Write the entries out exactly. Any images they hold stay out of the copy.

Records from a data collection:
============

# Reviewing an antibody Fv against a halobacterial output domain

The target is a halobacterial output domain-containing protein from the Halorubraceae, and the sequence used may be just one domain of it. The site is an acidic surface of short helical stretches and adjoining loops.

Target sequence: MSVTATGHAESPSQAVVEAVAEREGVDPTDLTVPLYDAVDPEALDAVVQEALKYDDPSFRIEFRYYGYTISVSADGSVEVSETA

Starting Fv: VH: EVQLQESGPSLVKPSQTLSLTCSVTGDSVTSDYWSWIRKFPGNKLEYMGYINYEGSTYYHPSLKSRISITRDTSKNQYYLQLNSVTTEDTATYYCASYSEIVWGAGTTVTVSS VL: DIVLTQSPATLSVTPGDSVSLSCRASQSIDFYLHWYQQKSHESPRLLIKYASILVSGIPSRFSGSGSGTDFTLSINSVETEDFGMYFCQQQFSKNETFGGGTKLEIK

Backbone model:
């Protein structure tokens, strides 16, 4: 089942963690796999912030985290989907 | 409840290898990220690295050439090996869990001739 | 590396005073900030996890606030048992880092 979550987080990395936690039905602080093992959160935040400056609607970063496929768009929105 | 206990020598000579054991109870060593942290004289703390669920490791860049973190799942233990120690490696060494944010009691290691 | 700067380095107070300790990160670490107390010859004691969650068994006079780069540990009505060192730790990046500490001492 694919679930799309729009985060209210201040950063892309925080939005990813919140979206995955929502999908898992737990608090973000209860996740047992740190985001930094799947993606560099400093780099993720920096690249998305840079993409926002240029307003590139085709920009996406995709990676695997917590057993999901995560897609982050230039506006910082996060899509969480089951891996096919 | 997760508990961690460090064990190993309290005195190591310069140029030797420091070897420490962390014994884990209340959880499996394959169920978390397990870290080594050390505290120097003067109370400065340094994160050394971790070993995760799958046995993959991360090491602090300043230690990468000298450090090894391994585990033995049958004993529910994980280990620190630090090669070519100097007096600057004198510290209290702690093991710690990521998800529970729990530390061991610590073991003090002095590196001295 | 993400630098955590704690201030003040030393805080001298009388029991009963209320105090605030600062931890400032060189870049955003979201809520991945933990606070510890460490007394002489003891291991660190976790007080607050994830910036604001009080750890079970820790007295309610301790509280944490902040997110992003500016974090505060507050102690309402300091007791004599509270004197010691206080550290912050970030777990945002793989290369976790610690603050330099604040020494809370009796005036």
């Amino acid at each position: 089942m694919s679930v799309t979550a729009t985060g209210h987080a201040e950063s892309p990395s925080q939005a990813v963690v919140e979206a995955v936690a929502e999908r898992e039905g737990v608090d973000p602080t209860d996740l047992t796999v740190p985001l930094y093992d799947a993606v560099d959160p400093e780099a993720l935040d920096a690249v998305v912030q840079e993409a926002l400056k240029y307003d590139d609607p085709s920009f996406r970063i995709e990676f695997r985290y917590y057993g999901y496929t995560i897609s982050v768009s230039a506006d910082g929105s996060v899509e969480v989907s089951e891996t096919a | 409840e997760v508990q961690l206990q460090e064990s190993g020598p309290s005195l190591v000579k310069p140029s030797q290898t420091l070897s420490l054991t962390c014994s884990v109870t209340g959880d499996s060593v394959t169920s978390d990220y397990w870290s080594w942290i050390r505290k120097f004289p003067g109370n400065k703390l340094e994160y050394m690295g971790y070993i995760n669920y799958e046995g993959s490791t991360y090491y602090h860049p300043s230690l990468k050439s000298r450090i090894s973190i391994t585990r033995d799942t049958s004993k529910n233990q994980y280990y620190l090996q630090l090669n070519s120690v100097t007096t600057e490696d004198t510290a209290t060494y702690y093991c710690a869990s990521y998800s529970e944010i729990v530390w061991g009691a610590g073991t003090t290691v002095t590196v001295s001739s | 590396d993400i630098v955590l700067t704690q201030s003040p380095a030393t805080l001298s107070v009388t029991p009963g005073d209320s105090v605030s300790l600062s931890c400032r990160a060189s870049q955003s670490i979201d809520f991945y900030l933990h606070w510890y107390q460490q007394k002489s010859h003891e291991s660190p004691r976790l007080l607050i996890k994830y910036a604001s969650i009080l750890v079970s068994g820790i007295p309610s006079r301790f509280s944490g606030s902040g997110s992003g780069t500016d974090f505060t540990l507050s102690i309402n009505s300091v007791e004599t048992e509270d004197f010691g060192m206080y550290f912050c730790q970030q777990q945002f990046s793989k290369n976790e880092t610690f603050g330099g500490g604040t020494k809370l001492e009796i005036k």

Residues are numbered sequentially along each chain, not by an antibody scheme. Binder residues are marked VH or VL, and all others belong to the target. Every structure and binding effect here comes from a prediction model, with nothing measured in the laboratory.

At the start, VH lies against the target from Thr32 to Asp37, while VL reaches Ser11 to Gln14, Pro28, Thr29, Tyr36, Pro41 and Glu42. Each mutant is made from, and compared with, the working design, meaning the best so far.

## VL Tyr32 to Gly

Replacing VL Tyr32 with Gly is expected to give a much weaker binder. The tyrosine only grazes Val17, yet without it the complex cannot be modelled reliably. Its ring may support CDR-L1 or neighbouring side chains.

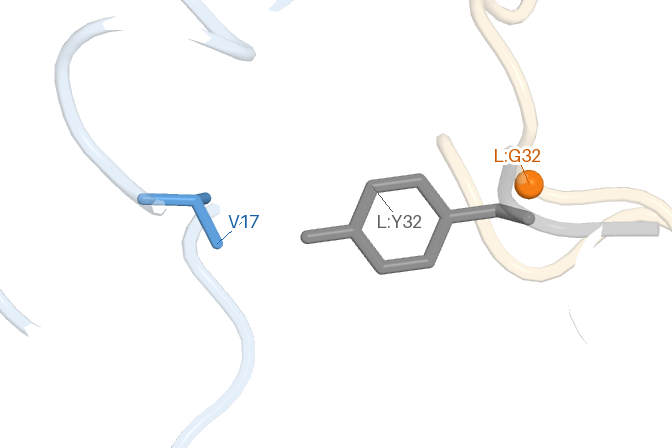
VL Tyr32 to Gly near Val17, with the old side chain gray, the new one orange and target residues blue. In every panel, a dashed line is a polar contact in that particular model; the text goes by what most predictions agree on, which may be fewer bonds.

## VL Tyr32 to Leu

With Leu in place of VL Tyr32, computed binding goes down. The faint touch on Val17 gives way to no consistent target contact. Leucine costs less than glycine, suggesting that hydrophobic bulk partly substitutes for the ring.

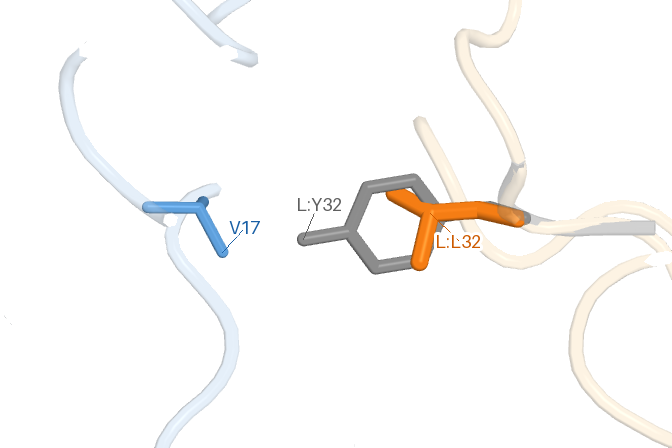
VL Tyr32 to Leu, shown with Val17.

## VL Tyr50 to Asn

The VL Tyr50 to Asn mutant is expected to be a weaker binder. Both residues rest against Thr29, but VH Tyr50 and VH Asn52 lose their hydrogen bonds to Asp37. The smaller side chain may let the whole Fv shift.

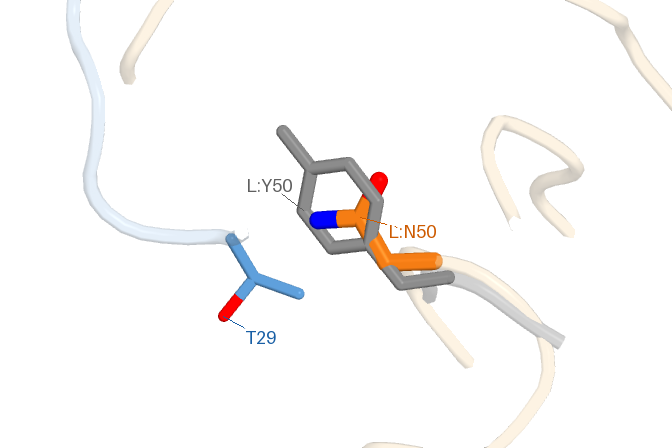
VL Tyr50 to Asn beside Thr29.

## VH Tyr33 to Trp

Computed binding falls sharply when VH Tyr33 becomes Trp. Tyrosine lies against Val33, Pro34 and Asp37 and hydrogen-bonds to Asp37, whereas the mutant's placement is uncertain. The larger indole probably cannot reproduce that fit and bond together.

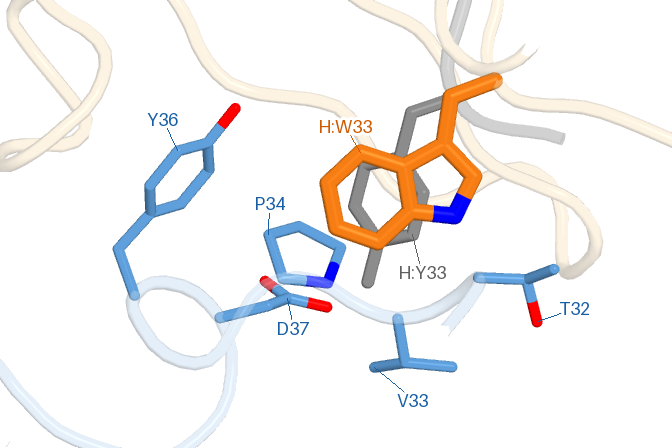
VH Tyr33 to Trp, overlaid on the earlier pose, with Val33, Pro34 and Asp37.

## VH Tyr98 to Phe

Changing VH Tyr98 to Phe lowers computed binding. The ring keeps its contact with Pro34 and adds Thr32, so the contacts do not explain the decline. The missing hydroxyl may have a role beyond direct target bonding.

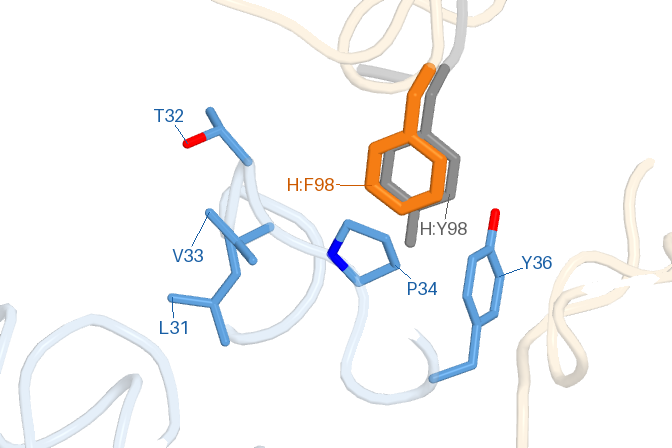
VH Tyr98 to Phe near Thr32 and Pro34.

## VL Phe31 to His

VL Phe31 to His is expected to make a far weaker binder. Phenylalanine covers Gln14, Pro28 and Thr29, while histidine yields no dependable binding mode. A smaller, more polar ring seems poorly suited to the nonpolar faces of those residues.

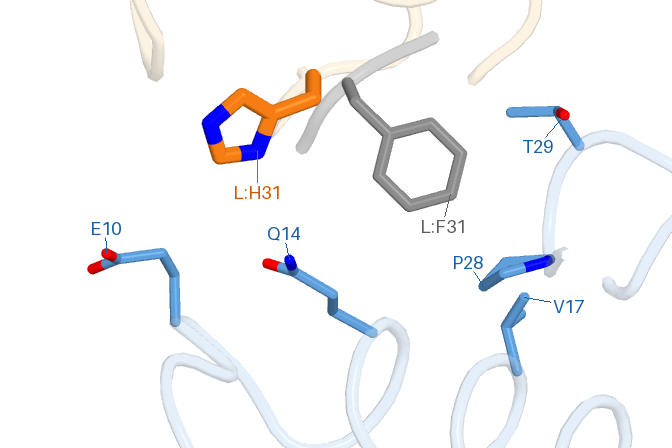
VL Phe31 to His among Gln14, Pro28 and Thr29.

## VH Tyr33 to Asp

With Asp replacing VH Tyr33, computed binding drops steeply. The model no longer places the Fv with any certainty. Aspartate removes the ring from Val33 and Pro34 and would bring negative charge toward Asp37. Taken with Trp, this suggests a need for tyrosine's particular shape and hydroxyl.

============

> [Response to the exercise]:
# Reviewing an antibody Fv against a halobacterial output domain

The target is a halobacterial output domain-containing protein from the Halorubraceae, and the sequence used may be just one domain of it. The site is an acidic surface of short helical stretches and adjoining loops.

Target sequence: MSVTATGHAESPSQAVVEAVAEREGVDPTDLTVPLYDAVDPEALDAVVQEALKYDDPSFRIEFRYYGYTISVSADGSVEVSETA

Starting Fv: VH: EVQLQESGPSLVKPSQTLSLTCSVTGDSVTSDYWSWIRKFPGNKLEYMGYINYEGSTYYHPSLKSRISITRDTSKNQYYLQLNSVTTEDTATYYCASYSEIVWGAGTTVTVSS VL: DIVLTQSPATLSVTPGDSVSLSCRASQSIDFYLHWYQQKSHESPRLLIKYASILVSGIPSRFSGSGSGTDFTLSINSVETEDFGMYFCQQQFSKNETFGGGTKLEIK

Backbone model:
């Protein structure tokens, strides 16, 4: 089942963690796999912030985290989907 | 409840290898990220690295050439090996869990001739 | 590396005073900030996890606030048992880092 979550987080990395936690039905602080093992959160935040400056609607970063496929768009929105 | 206990020598000579054991109870060593942290004289703390669920490791860049973190799942233990120690490696060494944010009691290691 | 700067380095107070300790990160670490107390010859004691969650068994006079780069540990009505060192730790990046500490001492 694919679930799309729009985060209210201040950063892309925080939005990813919140979206995955929502999908898992737990608090973000209860996740047992740190985001930094799947993606560099400093780099993720920096690249998305840079993409926002240029307003590139085709920009996406995709990676695997917590057993999901995560897609982050230039506006910082996060899509969480089951891996096919 | 997760508990961690460090064990190993309290005195190591310069140029030797420091070897420490962390014994884990209340959880499996394959169920978390397990870290080594050390505290120097003067109370400065340094994160050394971790070993995760799958046995993959991360090491602090300043230690990468000298450090090894391994585990033995049958004993529910994980280990620190630090090669070519100097007096600057004198510290209290702690093991710690990521998800529970729990530390061991610590073991003090002095590196001295 | 993400630098955590704690201030003040030393805080001298009388029991009963209320105090605030600062931890400032060189870049955003979201809520991945933990606070510890460490007394002489003891291991660190976790007080607050994830910036604001009080750890079970820790007295309610301790509280944490902040997110992003500016974090505060507050102690309402300091007791004599509270004197010691206080550290912050970030777990945002793989290369976790610690603050330099604040020494809370009796005036």
């Amino acid at each position: 089942m694919s679930v799309t979550a729009t985060g209210h987080a201040e950063s892309p990395s925080q939005a990813v963690v919140e979206a995955v936690a929502e999908r898992e039905g737990v608090d973000p602080t209860d996740l047992t796999v740190p985001l930094y093992d799947a993606v560099d959160p400093e780099a993720l935040d920096a690249v998305v912030q840079e993409a926002l400056k240029y307003d590139d609607p085709s920009f996406r970063i995709e990676f695997r985290y917590y057993g999901y496929t995560i897609s982050v768009s230039a506006d910082g929105s996060v899509e969480v989907s089951e891996t096919a | 409840e997760v508990q961690l206990q460090e064990s190993g020598p309290s005195l190591v000579k310069p140029s030797q290898t420091l070897s420490l054991t962390c014994s884990v109870t209340g959880d499996s060593v394959t169920s978390d990220y397990w870290s080594w942290i050390r505290k120097f004289p003067g109370n400065k703390l340094e994160y050394m690295g971790y070993i995760n669920y799958e046995g993959s490791t991360y090491y602090h860049p300043s230690l990468k050439s000298r450090i090894s973190i391994t585990r033995d799942t049958s004993k529910n233990q994980y280990y620190l090996q630090l090669n070519s120690v100097t007096t600057e490696d004198t510290a209290t060494y702690y093991c710690a869990s990521y998800s529970e944010i729990v530390w061991g009691a610590g073991t003090t290691v002095t590196v001295s001739s | 590396d993400i630098v955590l700067t704690q201030s003040p380095a030393t805080l001298s107070v009388t029991p009963g005073d209320s105090v605030s300790l600062s931890c400032r990160a060189s870049q955003s670490i979201d809520f991945y900030l933990h606070w510890y107390q460490q007394k002489s010859h003891e291991s660190p004691r976790l007080l607050i996890k994830y910036a604001s969650i009080l750890v079970s068994g820790i007295p309610s006079r301790f509280s944490g606030s902040g997110s992003g780069t500016d974090f505060t540990l507050s102690i309402n009505s300091v007791e004599t048992e509270d004197f010691g060192m206080y550290f912050c730790q970030q777990q945002f990046s793989k290369n976790e880092t610690f603050g330099g500490g604040t020494k809370l001492e009796i005036k």

Residues are numbered sequentially along each chain, not by an antibody scheme. Binder residues are marked VH or VL, and all others belong to the target. Every structure and binding effect here comes from a prediction model, with nothing measured in the laboratory.

At the start, VH lies against the target from Thr32 to Asp37, while VL reaches Ser11 to Gln14, Pro28, Thr29, Tyr36, Pro41 and Glu42. Each mutant is made from, and compared with, the working design, meaning the best so far.

## VL Tyr32 to Gly

Replacing VL Tyr32 with Gly is expected to give a much weaker binder. The tyrosine only grazes Val17, yet without it the complex cannot be modelled reliably. Its ring may support CDR-L1 or neighbouring side chains.

VL Tyr32 to Gly near Val17, with the old side chain gray, the new one orange and target residues blue. In every panel, a dashed line is a polar contact in that particular model; the text goes by what most predictions agree on, which may be fewer bonds.

## VL Tyr32 to Leu

With Leu in place of VL Tyr32, computed binding goes down. The faint touch on Val17 gives way to no consistent target contact. Leucine costs less than glycine, suggesting that hydrophobic bulk partly substitutes for the ring.

VL Tyr32 to Leu, shown with Val17.

## VL Tyr50 to Asn

The VL Tyr50 to Asn mutant is expected to be a weaker binder. Both residues rest against Thr29, but VH Tyr50 and VH Asn52 lose their hydrogen bonds to Asp37. The smaller side chain may let the whole Fv shift.

VL Tyr50 to Asn beside Thr29.

## VH Tyr33 to Trp

Computed binding falls sharply when VH Tyr33 becomes Trp. Tyrosine lies against Val33, Pro34 and Asp37 and hydrogen-bonds to Asp37, whereas the mutant's placement is uncertain. The larger indole probably cannot reproduce that fit and bond together.

VH Tyr33 to Trp, overlaid on the earlier pose, with Val33, Pro34 and Asp37.

## VH Tyr98 to Phe

Changing VH Tyr98 to Phe lowers computed binding. The ring keeps its contact with Pro34 and adds Thr32, so the contacts do not explain the decline. The missing hydroxyl may have a role beyond direct target bonding.

VH Tyr98 to Phe near Thr32 and Pro34.

## VL Phe31 to His

VL Phe31 to His is expected to make a far weaker binder. Phenylalanine covers Gln14, Pro28 and Thr29, while histidine yields no dependable binding mode. A smaller, more polar ring seems poorly suited to the nonpolar faces of those residues.

VL Phe31 to His among Gln14, Pro28 and Thr29.

## VH Tyr33 to Asp

With Asp replacing VH Tyr33, computed binding drops steeply. The model no longer places the Fv with any certainty. Aspartate removes the ring from Val33 and Pro34 and would bring negative charge toward Asp37. Taken with Trp, this suggests a need for tyrosine's particular shape and hydroxyl.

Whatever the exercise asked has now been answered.